*** Opening of Data provided ***
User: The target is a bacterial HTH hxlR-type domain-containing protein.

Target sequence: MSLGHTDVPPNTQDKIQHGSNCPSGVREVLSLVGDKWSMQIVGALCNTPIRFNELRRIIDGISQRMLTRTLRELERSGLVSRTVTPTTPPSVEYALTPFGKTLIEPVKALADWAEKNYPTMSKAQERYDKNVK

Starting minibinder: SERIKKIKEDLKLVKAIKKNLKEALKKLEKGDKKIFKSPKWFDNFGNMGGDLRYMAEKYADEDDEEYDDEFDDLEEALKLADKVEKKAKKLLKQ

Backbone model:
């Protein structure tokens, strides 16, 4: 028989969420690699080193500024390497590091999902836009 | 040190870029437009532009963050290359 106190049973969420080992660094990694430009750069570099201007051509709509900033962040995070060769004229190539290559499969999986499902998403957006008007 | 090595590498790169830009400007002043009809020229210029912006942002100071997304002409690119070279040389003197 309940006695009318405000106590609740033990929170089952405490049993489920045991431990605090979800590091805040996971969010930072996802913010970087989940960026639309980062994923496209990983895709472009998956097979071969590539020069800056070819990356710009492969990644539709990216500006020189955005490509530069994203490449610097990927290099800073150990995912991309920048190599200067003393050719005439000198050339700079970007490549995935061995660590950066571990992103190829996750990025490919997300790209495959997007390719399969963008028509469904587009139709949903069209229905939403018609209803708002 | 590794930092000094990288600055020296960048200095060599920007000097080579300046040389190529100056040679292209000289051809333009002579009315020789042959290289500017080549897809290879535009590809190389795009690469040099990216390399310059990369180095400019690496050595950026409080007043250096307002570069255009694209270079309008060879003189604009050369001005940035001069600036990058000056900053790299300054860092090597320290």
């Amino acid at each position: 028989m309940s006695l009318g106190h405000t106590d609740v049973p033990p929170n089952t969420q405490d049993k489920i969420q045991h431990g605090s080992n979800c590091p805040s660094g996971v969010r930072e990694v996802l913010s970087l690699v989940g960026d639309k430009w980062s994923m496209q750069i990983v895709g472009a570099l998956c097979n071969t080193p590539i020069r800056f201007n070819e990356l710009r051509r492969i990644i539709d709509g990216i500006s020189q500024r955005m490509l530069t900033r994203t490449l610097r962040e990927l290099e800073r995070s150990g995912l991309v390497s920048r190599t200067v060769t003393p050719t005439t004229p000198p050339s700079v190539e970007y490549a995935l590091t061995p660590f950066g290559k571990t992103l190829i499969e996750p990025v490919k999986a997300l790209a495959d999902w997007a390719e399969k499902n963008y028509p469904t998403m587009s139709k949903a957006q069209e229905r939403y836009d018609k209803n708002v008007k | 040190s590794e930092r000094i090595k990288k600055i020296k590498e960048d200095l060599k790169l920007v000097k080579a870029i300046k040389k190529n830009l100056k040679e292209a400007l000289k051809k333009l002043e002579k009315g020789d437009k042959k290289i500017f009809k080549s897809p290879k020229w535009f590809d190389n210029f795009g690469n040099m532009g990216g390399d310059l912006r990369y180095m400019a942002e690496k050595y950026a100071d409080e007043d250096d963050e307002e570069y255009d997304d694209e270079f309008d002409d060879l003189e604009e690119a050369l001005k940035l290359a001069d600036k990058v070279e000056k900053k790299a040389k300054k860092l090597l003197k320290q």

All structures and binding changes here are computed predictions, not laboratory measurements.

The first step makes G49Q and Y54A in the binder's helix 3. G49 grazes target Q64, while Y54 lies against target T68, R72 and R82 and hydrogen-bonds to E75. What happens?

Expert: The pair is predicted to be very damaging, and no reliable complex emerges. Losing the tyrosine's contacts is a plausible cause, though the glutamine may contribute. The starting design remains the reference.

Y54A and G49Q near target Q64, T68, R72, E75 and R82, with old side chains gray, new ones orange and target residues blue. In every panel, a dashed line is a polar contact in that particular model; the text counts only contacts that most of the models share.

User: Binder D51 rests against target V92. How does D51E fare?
*** Close of Data provided ***
*** Opening of Data provided ***
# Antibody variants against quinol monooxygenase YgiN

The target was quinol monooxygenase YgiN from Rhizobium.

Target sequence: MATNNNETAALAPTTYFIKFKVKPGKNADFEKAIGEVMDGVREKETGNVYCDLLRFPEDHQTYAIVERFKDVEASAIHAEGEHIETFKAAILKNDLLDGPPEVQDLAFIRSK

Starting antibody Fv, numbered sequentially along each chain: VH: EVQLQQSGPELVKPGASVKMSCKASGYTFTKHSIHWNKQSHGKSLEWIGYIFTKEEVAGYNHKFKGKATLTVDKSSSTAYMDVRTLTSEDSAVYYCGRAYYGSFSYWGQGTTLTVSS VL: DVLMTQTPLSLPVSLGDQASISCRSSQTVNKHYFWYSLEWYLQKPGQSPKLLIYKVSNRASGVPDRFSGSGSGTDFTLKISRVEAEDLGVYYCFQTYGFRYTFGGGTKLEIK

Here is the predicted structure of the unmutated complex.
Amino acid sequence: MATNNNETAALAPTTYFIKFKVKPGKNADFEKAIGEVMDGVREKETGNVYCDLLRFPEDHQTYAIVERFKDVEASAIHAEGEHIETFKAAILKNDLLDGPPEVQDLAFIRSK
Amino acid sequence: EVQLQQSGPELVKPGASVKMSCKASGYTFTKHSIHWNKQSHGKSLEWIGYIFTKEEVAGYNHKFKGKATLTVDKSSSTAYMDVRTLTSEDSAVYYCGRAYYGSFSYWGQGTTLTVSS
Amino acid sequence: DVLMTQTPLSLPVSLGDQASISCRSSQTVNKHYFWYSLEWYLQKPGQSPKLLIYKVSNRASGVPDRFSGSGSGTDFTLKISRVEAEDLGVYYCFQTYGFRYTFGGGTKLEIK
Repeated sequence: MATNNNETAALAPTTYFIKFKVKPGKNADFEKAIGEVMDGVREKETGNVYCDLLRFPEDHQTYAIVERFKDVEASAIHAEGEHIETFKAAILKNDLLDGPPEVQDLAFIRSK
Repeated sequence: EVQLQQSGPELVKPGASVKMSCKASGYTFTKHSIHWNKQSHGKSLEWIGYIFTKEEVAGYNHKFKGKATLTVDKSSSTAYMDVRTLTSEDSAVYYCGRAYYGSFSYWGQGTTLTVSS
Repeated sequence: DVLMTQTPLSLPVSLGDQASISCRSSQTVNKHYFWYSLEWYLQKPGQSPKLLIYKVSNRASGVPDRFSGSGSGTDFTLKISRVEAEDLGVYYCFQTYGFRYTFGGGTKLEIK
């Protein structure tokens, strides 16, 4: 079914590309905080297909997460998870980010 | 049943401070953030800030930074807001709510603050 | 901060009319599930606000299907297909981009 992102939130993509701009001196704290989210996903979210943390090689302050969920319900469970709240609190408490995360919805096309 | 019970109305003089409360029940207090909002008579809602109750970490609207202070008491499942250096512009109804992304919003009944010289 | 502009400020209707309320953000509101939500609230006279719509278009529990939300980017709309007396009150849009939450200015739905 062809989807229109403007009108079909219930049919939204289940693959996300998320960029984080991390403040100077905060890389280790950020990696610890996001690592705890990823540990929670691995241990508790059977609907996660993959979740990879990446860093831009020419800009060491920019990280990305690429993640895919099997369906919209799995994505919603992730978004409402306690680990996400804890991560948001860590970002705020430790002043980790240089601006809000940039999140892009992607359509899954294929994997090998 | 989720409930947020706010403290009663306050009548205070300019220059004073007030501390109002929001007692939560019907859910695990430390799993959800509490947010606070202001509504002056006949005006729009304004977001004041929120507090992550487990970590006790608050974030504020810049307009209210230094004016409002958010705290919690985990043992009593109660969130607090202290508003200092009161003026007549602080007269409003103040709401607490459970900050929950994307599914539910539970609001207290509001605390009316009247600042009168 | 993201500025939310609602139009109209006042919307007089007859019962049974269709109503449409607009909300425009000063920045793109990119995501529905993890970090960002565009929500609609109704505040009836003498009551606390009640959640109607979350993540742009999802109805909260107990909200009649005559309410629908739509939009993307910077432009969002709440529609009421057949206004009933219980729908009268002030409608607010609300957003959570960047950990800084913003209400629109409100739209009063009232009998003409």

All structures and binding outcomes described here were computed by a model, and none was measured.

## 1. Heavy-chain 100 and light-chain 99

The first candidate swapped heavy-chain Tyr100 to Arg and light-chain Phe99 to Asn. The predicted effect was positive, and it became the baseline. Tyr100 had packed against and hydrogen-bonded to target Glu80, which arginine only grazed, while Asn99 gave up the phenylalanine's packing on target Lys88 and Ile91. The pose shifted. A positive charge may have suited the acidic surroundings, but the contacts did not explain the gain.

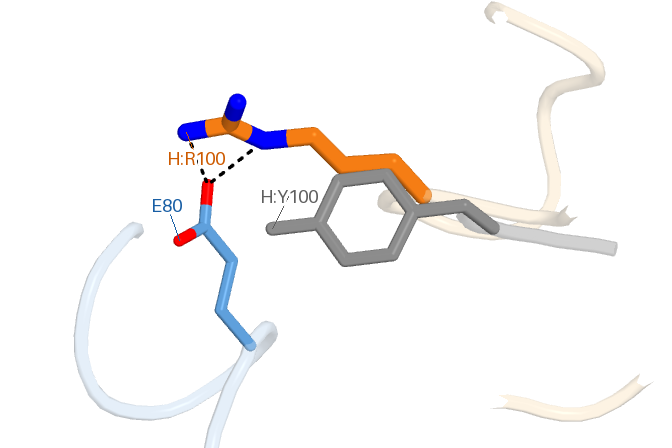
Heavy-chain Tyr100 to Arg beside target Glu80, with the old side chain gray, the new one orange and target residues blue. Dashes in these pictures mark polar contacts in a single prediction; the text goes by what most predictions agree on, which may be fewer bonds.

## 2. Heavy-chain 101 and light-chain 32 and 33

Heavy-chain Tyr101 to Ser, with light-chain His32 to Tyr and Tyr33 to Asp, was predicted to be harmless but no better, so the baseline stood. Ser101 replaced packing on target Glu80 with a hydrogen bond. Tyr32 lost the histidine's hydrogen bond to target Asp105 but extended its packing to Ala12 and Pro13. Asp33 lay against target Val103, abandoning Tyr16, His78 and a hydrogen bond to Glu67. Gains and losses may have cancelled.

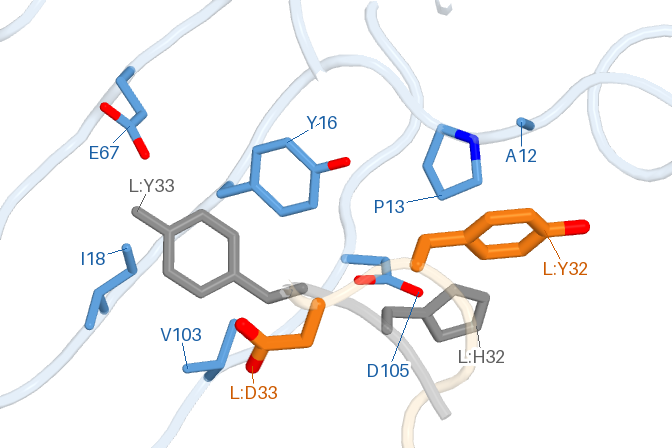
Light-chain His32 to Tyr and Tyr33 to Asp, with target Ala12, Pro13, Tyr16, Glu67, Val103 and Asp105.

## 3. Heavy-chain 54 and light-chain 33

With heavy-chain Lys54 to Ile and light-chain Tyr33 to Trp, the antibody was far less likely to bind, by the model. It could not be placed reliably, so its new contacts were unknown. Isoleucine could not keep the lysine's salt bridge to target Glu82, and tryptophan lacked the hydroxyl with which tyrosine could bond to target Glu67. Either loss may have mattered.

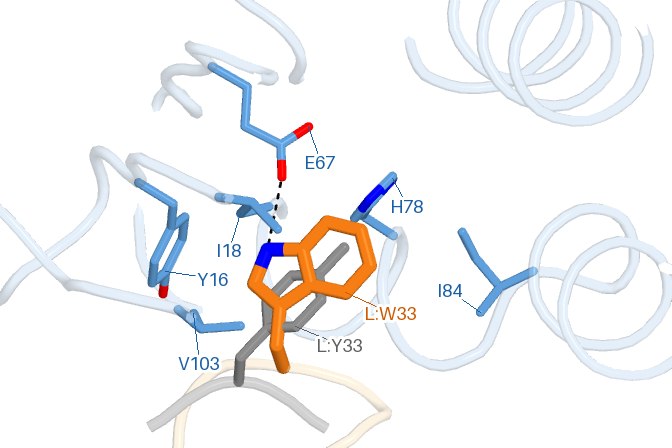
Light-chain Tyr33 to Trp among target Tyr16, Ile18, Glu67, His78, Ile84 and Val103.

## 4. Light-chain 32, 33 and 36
*** Close of Data provided ***
*** Opening of Data provided ***
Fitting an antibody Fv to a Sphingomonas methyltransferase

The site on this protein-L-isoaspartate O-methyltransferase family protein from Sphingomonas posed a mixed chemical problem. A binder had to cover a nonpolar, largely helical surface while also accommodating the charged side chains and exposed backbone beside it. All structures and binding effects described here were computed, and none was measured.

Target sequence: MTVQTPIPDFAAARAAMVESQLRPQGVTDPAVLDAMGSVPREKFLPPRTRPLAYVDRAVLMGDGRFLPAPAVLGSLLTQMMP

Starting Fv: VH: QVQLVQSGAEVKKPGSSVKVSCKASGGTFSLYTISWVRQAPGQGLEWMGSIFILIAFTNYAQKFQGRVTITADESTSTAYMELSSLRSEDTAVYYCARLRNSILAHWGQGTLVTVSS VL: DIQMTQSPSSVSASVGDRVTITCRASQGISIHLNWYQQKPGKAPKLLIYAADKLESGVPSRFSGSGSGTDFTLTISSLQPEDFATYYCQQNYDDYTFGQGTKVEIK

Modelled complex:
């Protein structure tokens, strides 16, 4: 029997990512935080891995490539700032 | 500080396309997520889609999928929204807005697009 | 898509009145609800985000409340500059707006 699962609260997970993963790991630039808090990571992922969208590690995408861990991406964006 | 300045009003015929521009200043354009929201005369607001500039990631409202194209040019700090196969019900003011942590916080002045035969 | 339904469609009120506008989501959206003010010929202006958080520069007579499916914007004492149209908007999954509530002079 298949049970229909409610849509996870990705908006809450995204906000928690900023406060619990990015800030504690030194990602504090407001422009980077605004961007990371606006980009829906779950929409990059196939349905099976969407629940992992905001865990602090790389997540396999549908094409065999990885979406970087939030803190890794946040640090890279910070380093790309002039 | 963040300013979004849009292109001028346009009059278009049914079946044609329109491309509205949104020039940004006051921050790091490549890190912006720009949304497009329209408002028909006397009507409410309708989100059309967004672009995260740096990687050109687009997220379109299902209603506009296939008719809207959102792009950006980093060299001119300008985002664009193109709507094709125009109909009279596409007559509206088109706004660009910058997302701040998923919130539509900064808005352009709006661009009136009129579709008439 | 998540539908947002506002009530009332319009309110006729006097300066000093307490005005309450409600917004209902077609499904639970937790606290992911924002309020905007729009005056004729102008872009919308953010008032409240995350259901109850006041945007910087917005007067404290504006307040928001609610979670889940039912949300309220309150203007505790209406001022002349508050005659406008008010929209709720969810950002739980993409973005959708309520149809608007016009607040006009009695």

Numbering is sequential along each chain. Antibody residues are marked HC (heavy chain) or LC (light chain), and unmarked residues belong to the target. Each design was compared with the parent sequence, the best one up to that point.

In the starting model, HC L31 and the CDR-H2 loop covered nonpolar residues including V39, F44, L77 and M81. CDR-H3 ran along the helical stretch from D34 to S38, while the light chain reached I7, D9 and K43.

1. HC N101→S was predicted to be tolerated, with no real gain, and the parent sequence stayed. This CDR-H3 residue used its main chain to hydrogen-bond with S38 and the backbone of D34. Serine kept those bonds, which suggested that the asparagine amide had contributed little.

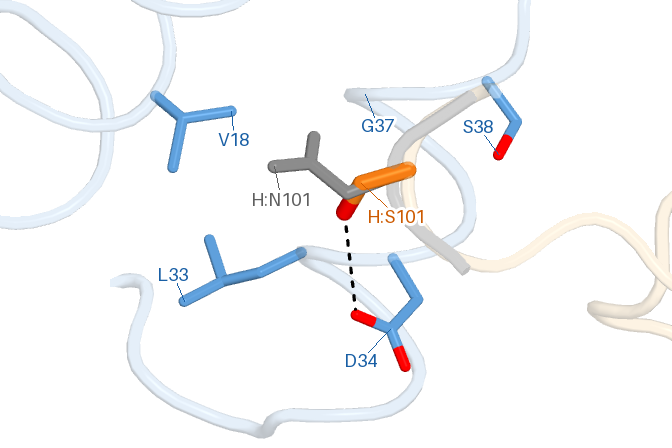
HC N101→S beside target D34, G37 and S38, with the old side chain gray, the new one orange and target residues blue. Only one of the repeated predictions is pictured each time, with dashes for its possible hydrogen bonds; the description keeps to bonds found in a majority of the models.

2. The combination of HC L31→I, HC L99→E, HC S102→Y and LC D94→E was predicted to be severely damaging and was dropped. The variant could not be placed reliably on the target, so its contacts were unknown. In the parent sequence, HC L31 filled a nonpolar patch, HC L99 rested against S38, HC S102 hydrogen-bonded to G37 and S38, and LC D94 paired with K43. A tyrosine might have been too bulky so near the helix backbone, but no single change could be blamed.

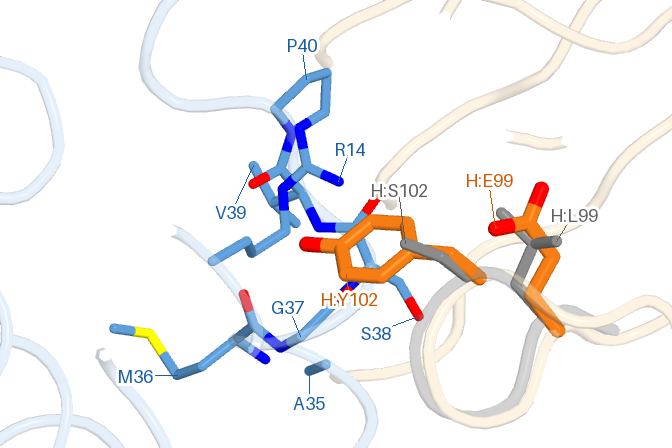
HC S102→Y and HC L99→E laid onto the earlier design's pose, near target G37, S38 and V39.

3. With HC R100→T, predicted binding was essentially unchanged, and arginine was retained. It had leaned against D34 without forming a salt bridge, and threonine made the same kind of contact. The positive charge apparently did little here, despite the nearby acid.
*** Close of Data provided ***
Task requirements: Only the lines above from the line containing "All structures and binding changes" through the line containing "User: Binder D51" should be retyped, exactly and with both ends included.

Task output:
All structures and binding changes here are computed predictions, not laboratory measurements.

The first step makes G49Q and Y54A in the binder's helix 3. G49 grazes target Q64, while Y54 lies against target T68, R72 and R82 and hydrogen-bonds to E75. What happens?

Expert: The pair is predicted to be very damaging, and no reliable complex emerges. Losing the tyrosine's contacts is a plausible cause, though the glutamine may contribute. The starting design remains the reference.

Y54A and G49Q near target Q64, T68, R72, E75 and R82, with old side chains gray, new ones orange and target residues blue. In every panel, a dashed line is a polar contact in that particular model; the text counts only contacts that most of the models share.

User: Binder D51 rests against target V92. How does D51E fare?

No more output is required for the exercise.